*** Block opens ***
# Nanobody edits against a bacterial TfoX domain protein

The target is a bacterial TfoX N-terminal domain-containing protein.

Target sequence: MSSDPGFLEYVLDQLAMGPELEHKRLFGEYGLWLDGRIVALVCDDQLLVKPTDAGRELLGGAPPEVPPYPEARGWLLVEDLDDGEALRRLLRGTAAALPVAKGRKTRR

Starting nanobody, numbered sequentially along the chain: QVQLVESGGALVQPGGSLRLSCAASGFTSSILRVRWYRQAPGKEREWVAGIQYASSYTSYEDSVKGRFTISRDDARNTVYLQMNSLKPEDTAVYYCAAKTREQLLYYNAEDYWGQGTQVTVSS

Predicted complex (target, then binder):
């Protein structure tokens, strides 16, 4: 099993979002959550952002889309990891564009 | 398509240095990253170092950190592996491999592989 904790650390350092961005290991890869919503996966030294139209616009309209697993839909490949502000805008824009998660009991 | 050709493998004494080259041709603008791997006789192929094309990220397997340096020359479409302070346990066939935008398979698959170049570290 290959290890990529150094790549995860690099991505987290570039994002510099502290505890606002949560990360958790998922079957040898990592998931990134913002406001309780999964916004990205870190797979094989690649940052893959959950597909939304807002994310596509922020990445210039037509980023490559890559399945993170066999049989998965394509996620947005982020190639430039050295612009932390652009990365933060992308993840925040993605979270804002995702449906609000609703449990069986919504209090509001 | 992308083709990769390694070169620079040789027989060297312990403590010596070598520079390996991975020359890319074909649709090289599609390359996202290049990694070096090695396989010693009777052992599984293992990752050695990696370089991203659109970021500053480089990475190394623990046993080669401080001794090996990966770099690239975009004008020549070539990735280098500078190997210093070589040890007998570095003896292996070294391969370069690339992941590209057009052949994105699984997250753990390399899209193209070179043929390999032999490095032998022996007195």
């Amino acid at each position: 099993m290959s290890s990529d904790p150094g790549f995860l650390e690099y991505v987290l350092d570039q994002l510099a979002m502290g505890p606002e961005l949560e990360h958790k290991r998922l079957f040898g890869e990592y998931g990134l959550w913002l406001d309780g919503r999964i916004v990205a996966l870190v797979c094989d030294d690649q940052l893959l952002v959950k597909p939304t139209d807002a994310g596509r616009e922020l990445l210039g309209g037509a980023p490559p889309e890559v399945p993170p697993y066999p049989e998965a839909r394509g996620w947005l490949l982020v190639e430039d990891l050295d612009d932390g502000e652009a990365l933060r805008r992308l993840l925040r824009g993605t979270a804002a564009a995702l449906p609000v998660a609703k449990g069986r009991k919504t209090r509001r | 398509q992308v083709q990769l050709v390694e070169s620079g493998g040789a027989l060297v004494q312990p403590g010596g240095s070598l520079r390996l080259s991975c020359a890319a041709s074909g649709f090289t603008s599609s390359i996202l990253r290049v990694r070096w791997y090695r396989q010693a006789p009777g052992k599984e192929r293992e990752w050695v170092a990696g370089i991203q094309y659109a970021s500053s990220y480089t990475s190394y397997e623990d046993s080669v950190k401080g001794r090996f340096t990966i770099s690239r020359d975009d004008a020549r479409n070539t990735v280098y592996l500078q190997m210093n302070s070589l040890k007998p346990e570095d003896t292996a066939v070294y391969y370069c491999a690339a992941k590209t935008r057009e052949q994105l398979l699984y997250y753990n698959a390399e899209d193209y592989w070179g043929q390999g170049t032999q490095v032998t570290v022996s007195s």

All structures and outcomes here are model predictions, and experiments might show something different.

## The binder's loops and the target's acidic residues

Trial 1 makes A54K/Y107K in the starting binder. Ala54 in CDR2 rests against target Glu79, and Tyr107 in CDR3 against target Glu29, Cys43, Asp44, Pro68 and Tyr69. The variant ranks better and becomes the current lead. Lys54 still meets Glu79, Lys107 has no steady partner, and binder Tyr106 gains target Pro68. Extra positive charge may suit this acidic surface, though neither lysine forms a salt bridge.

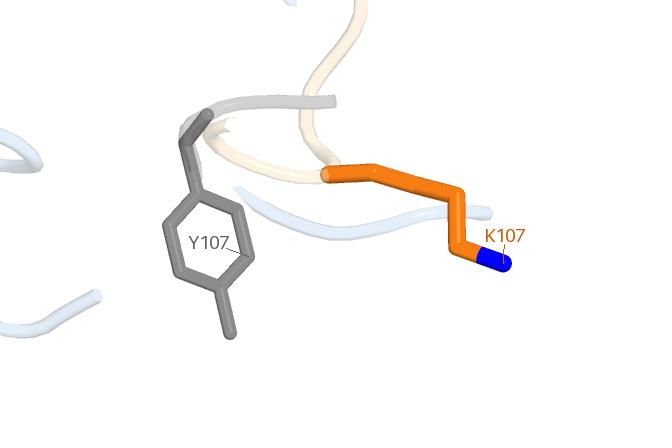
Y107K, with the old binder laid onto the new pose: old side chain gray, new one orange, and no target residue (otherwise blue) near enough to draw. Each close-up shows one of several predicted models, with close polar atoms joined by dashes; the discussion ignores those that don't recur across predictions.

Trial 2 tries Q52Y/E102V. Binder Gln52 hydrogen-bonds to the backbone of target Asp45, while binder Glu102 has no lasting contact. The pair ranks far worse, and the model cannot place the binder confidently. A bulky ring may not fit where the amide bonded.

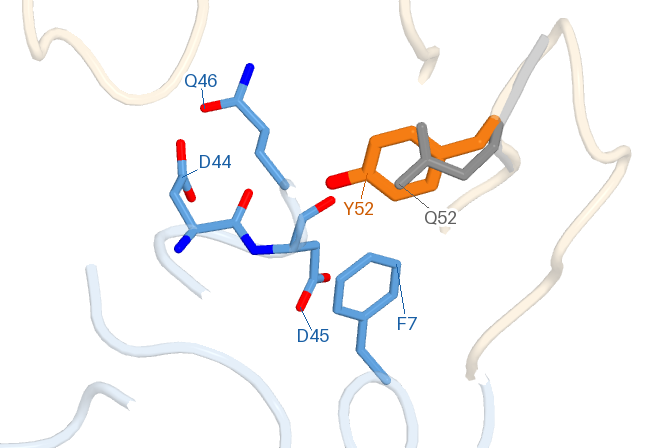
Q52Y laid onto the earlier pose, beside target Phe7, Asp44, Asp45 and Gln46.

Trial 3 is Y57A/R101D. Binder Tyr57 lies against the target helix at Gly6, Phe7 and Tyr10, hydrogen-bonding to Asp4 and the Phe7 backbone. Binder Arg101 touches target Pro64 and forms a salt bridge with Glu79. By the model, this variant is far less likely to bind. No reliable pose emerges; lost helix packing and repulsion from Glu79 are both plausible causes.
*** Block closes ***
▶ **ACTIVITY**
Every line containing the string "TfoX" in the entries should be counted; give the resulting number and nothing else.

▶ **RESULT OF THIS TASK**
2